#### What to do
Output the data below only from the line containing "Tyr11Leu laid onto" up to and including the line containing "## Leu19Ile and Arg41Tyr", exact and with the pictures left out.

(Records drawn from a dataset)
======
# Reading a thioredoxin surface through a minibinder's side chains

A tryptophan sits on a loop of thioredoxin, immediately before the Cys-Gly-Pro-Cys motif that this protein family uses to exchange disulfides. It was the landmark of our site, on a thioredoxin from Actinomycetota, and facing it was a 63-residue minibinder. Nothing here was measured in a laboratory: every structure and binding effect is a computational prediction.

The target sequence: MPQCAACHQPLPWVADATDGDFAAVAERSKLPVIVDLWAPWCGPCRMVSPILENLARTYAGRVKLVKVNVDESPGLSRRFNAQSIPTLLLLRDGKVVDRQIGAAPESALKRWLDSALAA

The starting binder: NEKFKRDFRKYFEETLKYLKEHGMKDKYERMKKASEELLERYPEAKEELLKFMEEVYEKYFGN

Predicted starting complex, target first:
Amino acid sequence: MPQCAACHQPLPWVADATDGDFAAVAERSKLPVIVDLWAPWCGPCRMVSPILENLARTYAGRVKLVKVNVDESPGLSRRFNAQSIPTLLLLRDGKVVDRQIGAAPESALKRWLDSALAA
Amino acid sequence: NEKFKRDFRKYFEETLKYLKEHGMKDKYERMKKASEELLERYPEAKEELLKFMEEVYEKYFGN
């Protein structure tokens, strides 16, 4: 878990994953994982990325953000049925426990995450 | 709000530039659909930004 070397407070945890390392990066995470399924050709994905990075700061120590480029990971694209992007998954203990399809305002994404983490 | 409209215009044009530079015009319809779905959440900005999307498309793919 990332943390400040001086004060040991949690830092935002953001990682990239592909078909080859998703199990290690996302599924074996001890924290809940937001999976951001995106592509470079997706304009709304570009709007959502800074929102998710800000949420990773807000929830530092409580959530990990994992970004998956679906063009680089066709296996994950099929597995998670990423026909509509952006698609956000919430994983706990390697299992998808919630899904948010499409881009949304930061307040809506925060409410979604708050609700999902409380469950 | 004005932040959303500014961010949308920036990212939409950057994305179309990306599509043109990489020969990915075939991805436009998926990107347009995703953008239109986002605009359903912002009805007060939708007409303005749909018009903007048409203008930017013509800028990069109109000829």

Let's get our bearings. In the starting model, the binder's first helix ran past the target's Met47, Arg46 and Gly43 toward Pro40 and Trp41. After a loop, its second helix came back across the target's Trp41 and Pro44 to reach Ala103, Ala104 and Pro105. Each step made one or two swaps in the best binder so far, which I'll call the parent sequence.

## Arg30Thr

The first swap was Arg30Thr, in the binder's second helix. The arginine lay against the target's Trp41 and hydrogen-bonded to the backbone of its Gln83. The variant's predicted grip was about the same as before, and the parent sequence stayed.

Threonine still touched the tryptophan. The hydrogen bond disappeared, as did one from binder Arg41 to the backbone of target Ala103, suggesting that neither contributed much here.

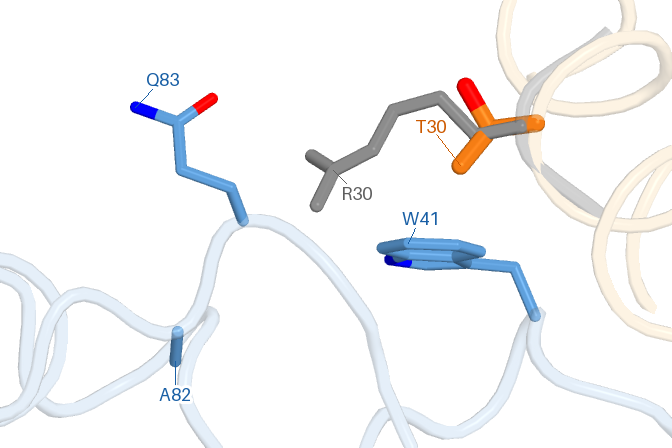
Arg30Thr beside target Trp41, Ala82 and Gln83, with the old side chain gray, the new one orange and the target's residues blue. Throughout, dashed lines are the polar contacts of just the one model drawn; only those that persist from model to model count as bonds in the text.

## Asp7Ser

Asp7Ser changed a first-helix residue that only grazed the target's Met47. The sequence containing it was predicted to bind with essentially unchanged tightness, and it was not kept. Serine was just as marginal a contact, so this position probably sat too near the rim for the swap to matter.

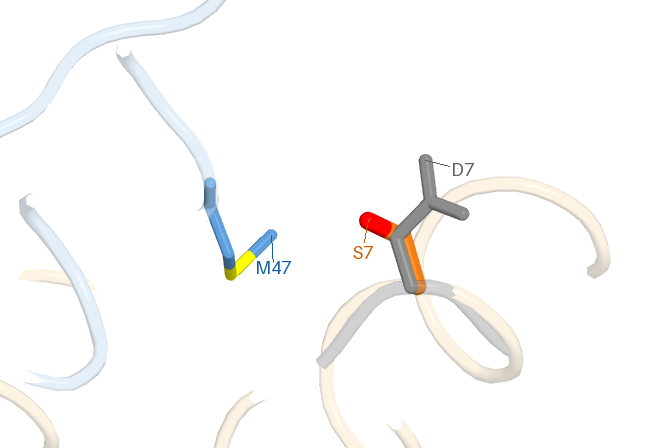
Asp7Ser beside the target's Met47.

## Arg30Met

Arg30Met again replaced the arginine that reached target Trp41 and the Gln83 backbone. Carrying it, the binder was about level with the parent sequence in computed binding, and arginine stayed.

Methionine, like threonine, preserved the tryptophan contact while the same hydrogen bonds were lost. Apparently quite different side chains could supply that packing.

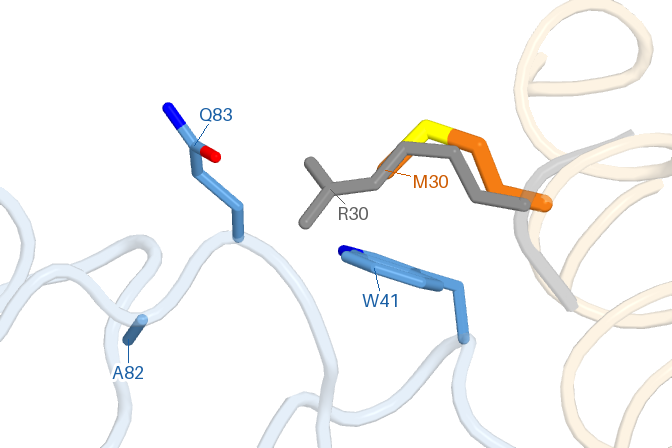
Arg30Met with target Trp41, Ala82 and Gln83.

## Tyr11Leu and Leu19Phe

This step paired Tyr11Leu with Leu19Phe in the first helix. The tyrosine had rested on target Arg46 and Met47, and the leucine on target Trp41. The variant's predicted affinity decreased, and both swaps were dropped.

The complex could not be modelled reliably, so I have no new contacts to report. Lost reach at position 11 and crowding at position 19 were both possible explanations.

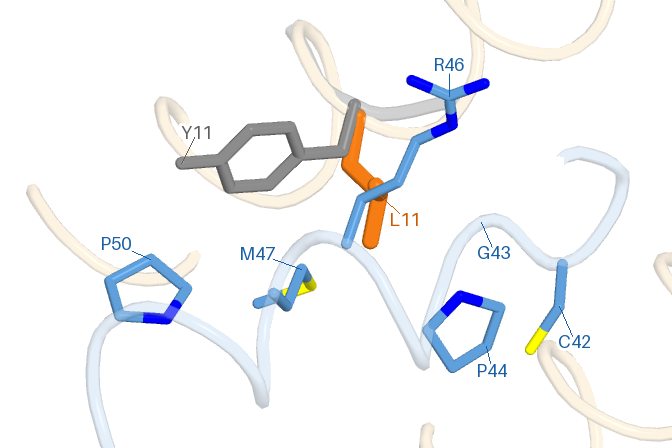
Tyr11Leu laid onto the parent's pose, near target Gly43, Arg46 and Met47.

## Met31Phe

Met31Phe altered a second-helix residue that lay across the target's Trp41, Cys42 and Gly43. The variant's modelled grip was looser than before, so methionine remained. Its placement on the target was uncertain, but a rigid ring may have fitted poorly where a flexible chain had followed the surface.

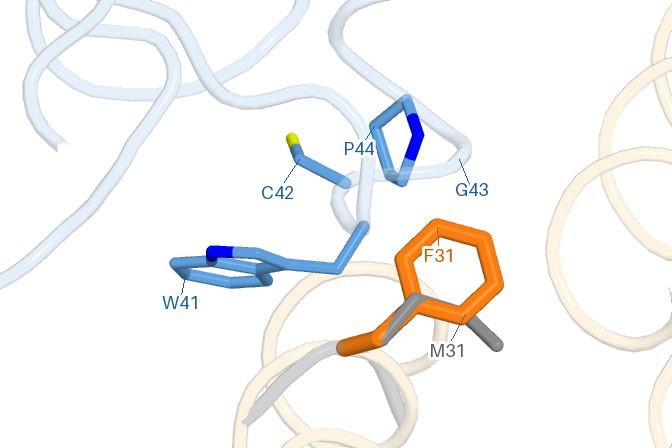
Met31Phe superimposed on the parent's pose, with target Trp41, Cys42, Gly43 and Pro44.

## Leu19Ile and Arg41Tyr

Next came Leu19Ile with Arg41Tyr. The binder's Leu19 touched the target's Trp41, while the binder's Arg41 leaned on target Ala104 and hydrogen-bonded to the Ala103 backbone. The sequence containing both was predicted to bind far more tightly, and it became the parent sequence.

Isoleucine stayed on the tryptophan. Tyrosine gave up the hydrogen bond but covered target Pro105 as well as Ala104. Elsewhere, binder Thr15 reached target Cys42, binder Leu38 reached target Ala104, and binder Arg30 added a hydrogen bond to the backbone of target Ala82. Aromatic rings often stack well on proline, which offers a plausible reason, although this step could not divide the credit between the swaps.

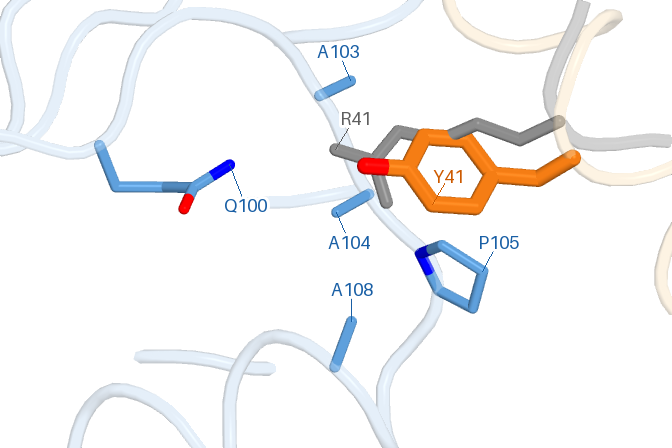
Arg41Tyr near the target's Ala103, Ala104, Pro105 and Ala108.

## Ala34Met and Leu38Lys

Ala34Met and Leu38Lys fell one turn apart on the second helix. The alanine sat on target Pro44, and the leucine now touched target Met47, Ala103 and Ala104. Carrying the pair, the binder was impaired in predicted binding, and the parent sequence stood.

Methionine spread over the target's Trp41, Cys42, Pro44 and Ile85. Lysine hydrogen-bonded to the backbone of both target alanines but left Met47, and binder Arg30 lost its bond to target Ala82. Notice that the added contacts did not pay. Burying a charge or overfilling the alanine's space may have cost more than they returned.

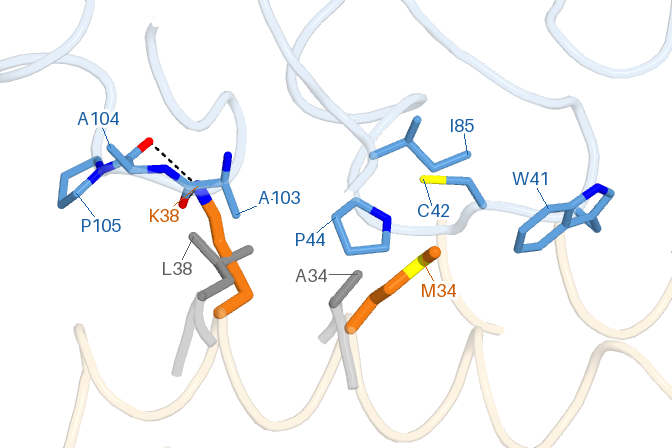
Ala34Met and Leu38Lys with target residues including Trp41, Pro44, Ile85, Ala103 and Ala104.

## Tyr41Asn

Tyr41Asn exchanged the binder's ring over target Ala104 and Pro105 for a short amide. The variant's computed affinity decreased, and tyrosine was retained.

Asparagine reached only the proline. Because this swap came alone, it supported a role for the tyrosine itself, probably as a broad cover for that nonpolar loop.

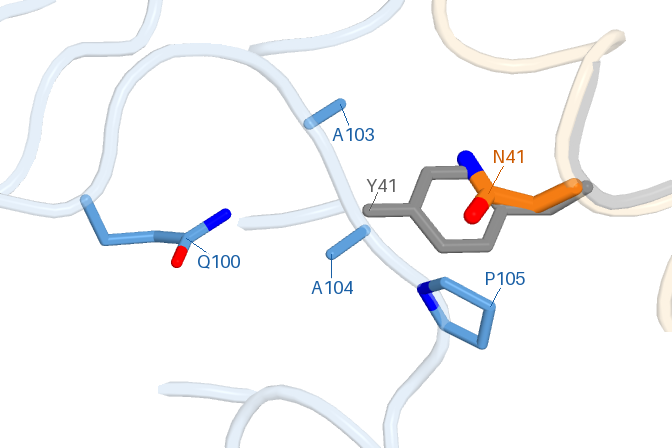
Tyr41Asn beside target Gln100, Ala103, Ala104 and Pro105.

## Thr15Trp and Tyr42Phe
======
#### Task answer
Tyr11Leu laid onto the parent's pose, near target Gly43, Arg46 and Met47.

## Met31Phe

Met31Phe altered a second-helix residue that lay across the target's Trp41, Cys42 and Gly43. The variant's modelled grip was looser than before, so methionine remained. Its placement on the target was uncertain, but a rigid ring may have fitted poorly where a flexible chain had followed the surface.

Met31Phe superimposed on the parent's pose, with target Trp41, Cys42, Gly43 and Pro44.

## Leu19Ile and Arg41Tyr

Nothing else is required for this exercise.